To do: A complete response lists each line of the data below that includes the word "User".

Entries taken from a collection
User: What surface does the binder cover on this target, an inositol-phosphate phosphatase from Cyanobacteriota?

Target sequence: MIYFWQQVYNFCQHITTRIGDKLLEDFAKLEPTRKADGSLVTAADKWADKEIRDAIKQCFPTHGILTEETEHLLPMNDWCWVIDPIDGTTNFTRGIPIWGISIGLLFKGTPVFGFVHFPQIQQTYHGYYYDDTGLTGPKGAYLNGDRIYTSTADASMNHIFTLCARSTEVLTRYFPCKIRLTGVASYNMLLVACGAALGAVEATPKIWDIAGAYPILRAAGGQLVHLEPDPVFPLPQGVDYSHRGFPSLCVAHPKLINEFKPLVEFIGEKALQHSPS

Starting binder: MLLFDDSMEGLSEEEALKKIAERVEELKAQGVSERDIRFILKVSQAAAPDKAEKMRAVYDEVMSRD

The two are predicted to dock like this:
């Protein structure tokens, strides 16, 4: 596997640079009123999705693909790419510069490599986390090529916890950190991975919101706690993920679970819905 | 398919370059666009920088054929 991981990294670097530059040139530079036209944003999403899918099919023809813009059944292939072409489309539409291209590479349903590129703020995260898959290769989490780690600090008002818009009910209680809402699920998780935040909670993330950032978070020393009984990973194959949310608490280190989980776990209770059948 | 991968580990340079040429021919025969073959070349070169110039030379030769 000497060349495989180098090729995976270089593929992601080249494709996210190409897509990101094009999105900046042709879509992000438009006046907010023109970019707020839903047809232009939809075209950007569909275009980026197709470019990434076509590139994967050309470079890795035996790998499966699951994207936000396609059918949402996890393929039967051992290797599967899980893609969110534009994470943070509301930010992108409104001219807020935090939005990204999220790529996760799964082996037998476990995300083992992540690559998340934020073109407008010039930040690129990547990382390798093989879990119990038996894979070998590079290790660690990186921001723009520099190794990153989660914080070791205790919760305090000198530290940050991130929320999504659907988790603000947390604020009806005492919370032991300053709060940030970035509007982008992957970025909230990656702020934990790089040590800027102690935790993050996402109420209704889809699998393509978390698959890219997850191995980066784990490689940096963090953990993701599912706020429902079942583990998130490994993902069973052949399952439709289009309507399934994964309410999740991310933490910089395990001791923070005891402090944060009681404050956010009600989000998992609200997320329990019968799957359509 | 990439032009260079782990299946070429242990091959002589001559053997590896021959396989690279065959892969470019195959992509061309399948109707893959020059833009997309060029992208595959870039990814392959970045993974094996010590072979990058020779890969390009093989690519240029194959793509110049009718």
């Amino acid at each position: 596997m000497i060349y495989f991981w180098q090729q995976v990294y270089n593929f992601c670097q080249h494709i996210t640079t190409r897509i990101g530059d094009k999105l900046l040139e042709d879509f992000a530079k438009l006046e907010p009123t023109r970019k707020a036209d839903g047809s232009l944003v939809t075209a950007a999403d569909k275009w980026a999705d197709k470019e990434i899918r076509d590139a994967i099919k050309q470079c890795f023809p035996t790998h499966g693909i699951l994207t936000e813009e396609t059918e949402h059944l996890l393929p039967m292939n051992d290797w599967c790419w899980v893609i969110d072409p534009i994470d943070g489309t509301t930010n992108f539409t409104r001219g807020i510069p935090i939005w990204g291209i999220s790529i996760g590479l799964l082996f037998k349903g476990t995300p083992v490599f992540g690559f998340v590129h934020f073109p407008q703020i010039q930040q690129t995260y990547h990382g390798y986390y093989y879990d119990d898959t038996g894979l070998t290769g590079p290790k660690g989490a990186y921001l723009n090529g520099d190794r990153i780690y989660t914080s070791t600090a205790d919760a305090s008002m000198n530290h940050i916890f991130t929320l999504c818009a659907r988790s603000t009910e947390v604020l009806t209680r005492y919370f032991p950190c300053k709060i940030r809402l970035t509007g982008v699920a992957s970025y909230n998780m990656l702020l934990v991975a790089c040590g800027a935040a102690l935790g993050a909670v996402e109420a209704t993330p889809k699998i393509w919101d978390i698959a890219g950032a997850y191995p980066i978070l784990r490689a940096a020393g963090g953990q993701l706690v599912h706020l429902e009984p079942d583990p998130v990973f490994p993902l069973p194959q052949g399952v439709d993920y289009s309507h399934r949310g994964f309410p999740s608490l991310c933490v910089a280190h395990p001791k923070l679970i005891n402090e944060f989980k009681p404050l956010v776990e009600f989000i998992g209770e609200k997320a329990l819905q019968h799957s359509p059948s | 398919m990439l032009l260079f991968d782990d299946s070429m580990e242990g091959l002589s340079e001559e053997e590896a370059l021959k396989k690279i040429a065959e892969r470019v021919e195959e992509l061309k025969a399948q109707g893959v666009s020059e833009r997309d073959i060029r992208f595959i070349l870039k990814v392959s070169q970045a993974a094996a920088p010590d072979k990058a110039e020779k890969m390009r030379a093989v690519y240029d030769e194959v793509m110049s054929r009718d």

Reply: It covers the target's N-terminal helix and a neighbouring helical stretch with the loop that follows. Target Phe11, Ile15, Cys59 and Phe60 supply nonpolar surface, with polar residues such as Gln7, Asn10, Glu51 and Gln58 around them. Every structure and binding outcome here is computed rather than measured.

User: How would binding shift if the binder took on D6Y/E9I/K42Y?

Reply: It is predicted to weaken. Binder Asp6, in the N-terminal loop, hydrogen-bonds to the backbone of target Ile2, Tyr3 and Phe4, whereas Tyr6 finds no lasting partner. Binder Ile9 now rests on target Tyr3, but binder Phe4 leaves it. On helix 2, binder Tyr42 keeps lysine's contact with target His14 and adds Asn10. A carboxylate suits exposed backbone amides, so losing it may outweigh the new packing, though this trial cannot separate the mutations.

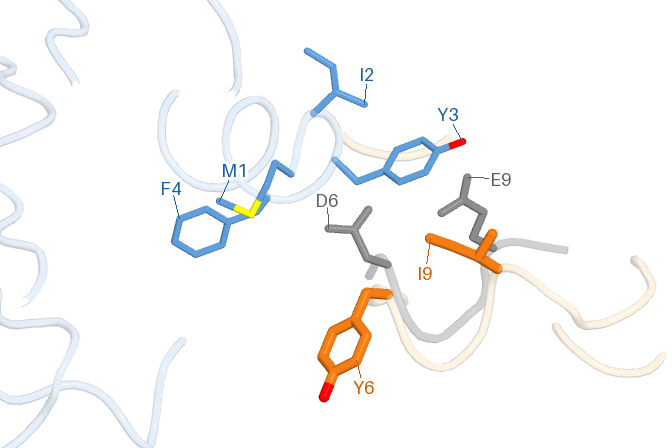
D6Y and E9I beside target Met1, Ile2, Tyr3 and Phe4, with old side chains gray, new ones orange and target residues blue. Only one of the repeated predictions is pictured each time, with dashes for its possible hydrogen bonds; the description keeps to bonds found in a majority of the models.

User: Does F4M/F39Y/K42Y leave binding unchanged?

Answer to the exercise:
User: What surface does the binder cover on this target, an inositol-phosphate phosphatase from Cyanobacteriota?
User: How would binding shift if the binder took on D6Y/E9I/K42Y?
User: Does F4M/F39Y/K42Y leave binding unchanged?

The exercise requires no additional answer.